Saksikan Video Pilihan di Bawah Ini:
Proyek Sejak Maret 2017
Proyek ini diluncurkan pada Maret 2017 setelah pendiri dan direktur museum ini, Florence Schechter, menyelenggarakan suatu pameran dan pertunjukkan di negara itu.
Dua setengah tahun kemudian, dan berkat sumbangan dari lebih seribu orang yang totalnya mencapai sekitar 50 ribu poundsterling atau hampir mencapai satu miliar rupiah, Florence berhasil mendapatkan lokasi untuk membangun museum itu.

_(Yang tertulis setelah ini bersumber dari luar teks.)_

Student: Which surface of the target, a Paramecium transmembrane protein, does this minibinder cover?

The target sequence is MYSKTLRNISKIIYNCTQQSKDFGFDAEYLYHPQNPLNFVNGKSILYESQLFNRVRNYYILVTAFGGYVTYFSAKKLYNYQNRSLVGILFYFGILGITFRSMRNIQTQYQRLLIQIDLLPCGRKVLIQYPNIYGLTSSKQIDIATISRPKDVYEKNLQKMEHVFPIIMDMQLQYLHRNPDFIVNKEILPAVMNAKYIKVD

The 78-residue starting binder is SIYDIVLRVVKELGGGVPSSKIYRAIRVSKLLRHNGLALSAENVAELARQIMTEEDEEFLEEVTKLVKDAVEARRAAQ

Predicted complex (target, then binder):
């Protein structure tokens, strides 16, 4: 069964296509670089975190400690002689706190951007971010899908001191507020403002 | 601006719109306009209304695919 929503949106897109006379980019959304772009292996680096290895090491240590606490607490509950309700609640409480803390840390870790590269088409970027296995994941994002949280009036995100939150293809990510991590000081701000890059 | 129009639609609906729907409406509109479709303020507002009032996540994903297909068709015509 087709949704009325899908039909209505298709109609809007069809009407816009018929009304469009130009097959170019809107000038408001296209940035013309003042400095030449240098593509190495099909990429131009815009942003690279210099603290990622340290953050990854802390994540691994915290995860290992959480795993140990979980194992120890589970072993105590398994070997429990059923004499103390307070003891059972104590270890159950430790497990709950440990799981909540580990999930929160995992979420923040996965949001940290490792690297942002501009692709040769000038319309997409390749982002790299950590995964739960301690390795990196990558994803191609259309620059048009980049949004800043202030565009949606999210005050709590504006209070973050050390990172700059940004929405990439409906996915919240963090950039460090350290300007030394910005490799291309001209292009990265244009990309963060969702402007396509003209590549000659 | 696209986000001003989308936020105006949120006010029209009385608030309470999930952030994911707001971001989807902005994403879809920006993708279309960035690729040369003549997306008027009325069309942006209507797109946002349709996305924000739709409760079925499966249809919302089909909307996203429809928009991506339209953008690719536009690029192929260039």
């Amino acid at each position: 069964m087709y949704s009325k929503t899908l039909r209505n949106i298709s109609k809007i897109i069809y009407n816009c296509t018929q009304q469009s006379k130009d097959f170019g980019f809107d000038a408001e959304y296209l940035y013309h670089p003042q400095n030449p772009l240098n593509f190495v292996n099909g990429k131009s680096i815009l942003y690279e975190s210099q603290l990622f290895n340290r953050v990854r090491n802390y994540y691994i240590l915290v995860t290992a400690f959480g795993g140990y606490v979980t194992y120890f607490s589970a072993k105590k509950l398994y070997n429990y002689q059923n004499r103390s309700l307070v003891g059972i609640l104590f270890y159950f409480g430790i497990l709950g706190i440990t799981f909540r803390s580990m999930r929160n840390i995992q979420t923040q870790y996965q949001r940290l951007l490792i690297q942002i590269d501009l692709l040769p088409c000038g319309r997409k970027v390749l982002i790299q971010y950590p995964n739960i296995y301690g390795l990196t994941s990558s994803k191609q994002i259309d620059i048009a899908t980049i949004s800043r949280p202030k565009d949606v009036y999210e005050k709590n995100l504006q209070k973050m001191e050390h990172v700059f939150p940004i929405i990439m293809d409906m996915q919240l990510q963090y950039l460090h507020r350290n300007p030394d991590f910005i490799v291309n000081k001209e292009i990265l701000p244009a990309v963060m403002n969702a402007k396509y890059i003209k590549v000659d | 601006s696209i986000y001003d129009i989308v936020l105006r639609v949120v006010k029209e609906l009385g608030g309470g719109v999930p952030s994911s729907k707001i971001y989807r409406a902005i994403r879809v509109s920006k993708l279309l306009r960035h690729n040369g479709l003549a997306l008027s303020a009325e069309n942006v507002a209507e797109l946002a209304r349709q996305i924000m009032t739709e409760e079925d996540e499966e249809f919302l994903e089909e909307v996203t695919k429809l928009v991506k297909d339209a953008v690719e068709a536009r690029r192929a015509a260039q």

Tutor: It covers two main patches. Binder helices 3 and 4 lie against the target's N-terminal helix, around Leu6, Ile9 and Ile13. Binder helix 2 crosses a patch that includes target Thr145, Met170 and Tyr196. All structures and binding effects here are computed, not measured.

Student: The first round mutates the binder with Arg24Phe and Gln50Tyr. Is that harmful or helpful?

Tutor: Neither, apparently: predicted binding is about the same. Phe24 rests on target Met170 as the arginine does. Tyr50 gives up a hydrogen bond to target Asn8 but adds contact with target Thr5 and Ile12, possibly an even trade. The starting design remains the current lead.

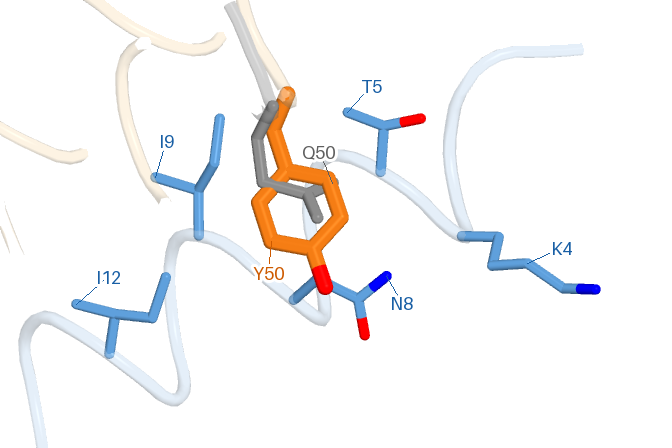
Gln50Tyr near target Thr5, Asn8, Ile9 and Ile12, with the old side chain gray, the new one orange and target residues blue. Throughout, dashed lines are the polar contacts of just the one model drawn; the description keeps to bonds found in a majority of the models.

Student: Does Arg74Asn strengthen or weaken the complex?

"Dalam acara-acara yang kami langsungkan beberapa tahun sebelumnya tampak bahwa orang-orang sangat ingin terlibat dengan isu-isu ini. Mereka sebenarnya sangat peduli tetapi sulit untuk menemukan tempat yang inklusif dan aman untuk membahasnya lebih jauh," ujar Florence.
Advertisement
Banyak Wanita Tak Paham Mengenai Organ Reproduksinya
Survei yang dilakukan The Eve Appeal (satu-satunya badan riset dan pendanaan di Inggris yang berupaya meningkatkan kesadaran perempuan tentang kanker ginekologi) pada tahun 2016, menunjukkan bahwa 65 persen perempuan berusia 16-25 tahun merasa malu menggunakan kata 'vagina' atau 'vulva'.
Mereka juga tidak memiliki pengetahuan anatomi dasar. Kurang dari seperempat responden mengatakan mereka memiliki informasi yang memadai tentang isu-isu kesehatan ginekologis.
Jajak pendapat lain mendapati bahwa lebih dari separuh warga Inggris tidak dapat memberi label atau nama yang tepat pada alat kelamin perempuan yang ditunjukkan lewat diagram.
"Sangat penting bagi kita untuk dapat berdiskusi tentang anatomi, tanpa merasa ada stigma apapun, atau malu ketika membahasnya," ujar Sarah Creed, kurator museum itu, kepada wartawan.
"Harapan saya hal ini menandai awal perubahan pola pikir dan memulai pembicaraan tentang hal ini."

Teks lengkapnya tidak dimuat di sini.